Regenerative agriculture is an approach to farming and ranching that rebuilds and enhances soil, water, biodiversity, and climate resilience by mimicking and amplifying the earth’s own natural capacity to manage and rehabilitate the land.

Conventional agricultural and livestock management practices bear great responsibility for degrading land and drastically limiting its capacity to absorb carbon and to filter and absorb water. By restoring soil organic matter and capturing carbon in soil, regenerative agricultural practices substantially increase the land’s ability to absorb and retain water, ultimately reducing flooding and soil loss; mitigating drought; improving air, water, and soil quality; and offering increased yields at lower cost.

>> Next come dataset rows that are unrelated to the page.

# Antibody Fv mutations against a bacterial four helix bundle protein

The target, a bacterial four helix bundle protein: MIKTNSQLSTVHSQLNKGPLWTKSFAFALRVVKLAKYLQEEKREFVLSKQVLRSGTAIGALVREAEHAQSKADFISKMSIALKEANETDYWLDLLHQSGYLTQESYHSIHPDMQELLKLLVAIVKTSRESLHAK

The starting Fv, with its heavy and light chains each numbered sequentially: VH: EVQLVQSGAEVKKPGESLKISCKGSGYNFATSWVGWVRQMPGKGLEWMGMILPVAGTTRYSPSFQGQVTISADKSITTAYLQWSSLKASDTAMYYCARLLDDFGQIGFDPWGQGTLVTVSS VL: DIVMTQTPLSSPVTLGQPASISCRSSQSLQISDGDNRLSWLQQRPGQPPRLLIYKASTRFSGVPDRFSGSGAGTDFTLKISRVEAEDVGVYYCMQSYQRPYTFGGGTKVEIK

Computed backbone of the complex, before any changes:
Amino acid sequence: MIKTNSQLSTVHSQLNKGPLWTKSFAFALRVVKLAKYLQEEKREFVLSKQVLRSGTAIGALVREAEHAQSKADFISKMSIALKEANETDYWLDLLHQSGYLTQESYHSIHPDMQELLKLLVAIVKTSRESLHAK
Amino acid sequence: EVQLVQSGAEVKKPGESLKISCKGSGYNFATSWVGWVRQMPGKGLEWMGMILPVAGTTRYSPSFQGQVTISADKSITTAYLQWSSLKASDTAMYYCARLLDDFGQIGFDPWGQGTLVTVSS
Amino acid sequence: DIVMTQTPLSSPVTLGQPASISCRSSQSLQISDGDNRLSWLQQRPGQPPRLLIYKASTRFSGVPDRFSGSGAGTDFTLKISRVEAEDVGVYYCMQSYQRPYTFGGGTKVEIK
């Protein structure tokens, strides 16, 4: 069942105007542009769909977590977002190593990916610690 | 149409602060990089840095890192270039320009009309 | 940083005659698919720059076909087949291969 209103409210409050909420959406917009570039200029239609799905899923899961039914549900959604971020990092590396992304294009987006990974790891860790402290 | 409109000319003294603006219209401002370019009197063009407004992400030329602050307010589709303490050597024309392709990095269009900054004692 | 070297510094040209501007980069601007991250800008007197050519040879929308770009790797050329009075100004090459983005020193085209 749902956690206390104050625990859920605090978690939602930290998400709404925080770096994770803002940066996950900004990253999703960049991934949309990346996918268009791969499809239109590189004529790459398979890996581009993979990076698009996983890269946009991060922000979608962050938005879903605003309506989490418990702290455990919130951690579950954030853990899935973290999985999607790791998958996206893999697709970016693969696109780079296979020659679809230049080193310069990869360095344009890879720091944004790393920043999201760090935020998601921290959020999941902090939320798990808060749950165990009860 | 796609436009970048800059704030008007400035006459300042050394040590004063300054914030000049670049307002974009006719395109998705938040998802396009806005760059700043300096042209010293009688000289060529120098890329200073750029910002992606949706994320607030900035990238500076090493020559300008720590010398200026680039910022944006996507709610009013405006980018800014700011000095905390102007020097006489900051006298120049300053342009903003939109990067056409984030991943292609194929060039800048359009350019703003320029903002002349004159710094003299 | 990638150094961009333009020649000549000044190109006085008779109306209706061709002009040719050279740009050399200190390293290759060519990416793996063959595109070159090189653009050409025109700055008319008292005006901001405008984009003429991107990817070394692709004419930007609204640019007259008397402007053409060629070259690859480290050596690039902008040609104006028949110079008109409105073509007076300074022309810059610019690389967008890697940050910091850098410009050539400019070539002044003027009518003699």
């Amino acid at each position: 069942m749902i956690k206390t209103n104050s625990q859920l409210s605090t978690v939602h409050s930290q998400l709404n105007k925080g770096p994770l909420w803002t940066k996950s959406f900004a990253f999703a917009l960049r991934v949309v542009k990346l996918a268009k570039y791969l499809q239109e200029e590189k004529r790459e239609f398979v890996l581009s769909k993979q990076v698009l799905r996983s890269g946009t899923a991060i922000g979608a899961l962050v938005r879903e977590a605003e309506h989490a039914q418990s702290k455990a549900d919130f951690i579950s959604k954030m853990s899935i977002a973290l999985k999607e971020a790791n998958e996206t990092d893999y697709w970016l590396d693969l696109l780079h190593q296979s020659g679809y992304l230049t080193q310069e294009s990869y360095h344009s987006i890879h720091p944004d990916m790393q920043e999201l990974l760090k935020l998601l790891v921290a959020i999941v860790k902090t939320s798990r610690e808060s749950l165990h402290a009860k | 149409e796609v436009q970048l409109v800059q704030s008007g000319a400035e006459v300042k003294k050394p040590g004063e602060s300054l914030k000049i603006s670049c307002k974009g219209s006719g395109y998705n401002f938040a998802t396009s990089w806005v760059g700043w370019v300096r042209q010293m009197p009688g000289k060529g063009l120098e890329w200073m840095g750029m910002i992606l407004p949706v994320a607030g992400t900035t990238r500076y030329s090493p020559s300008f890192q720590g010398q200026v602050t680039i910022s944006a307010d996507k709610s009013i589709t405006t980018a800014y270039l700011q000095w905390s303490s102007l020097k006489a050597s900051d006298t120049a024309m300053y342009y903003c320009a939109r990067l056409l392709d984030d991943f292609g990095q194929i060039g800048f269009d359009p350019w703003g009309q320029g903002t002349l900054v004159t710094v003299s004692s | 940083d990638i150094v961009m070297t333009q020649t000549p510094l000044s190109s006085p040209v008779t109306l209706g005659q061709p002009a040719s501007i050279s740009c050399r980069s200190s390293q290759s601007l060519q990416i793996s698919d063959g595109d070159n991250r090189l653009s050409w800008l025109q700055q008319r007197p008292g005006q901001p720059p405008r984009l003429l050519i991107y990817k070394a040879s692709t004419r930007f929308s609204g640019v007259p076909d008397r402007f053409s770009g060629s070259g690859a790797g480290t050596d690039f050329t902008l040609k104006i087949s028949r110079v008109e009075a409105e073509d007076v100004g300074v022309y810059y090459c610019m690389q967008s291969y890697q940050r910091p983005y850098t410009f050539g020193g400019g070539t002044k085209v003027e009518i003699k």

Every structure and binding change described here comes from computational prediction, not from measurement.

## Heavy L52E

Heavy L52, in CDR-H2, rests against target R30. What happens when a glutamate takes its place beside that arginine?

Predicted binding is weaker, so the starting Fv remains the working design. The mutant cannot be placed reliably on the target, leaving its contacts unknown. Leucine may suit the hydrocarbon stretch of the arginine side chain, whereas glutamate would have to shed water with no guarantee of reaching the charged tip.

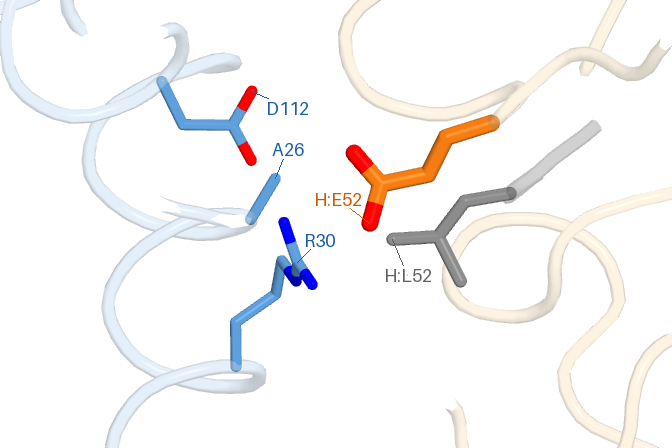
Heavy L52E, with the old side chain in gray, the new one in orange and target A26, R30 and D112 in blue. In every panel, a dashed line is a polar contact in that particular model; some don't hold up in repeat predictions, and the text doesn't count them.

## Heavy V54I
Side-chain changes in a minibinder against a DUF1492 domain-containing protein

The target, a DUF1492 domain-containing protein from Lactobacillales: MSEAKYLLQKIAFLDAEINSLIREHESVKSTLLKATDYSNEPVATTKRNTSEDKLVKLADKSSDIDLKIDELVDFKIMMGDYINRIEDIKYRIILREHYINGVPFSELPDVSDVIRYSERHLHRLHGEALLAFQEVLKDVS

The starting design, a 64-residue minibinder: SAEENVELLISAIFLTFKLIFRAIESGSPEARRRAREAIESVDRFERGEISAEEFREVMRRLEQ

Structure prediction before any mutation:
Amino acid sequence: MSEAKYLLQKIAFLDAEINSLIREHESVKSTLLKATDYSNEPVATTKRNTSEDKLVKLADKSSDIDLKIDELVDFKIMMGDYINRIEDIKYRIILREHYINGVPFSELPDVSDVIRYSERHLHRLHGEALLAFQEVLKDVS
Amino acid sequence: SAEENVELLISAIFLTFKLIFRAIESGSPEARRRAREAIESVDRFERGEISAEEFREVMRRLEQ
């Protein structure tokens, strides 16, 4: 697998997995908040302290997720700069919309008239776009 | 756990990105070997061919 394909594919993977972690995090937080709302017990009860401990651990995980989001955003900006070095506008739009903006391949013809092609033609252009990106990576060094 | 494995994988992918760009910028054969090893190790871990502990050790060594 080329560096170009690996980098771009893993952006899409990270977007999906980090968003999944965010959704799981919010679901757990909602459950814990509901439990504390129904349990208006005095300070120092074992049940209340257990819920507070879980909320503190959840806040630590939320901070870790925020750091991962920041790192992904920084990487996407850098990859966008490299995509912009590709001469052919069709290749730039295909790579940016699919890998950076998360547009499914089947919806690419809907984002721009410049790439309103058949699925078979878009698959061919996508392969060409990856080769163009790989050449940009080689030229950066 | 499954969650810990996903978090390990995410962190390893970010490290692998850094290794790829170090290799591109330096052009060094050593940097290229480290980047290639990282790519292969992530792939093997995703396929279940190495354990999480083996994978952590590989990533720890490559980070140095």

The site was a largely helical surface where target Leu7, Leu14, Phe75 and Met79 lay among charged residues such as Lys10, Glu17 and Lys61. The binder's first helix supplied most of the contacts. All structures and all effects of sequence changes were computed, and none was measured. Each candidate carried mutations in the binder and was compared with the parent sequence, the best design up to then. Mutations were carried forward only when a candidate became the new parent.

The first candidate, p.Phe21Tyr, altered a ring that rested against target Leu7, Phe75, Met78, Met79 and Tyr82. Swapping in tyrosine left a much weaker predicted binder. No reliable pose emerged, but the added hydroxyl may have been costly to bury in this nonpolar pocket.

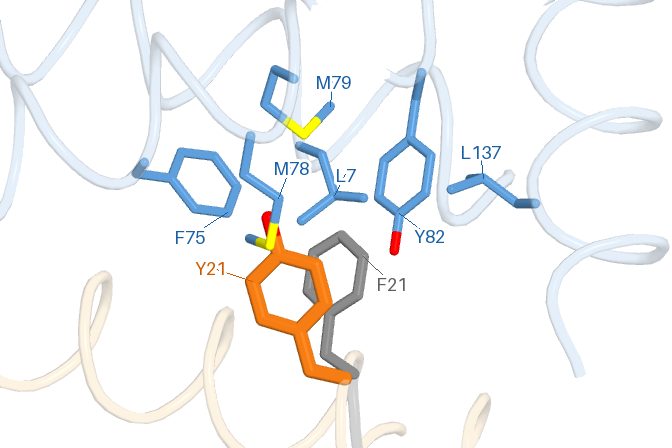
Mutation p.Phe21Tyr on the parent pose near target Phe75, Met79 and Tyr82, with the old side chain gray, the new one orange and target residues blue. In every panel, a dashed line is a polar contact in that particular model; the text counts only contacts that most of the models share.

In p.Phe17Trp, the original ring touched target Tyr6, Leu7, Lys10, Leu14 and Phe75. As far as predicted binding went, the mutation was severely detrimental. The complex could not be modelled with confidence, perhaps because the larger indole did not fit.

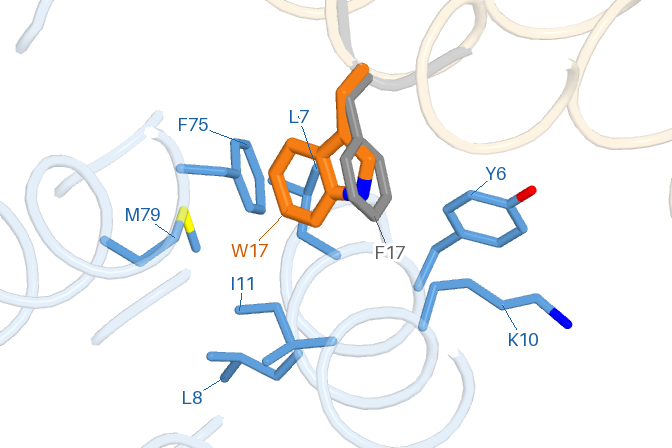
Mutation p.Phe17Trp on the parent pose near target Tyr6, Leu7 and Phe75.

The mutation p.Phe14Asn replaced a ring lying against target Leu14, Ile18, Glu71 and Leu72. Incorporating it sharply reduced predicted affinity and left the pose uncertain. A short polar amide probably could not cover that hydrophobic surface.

One area of regenerative agriculture is holistic planned grazing, a practice that positions livestock as a critical land management tool for reversing desertification. Planning holistically involves keen observation of the processes that nature does automatically and continually. Using a holistic land management plan enables the planner to incorporate natural processes to restore and reinvigorate ecosystems. For example, while consuming vegetation, grazing livestock, like their grazing animal ancestors, fertilize with their manure and till with their hooves. By managing the land with a continuously adjusting plan for grazing and recovery period, the ecology quickly improves. This allows for more plant diversity, creating habitat for a larger community of wildlife, including birds, insects, mammals, reptiles, and soil life. Ultimately, these practices result in land that provides more food for more grazing livestock after each rest period.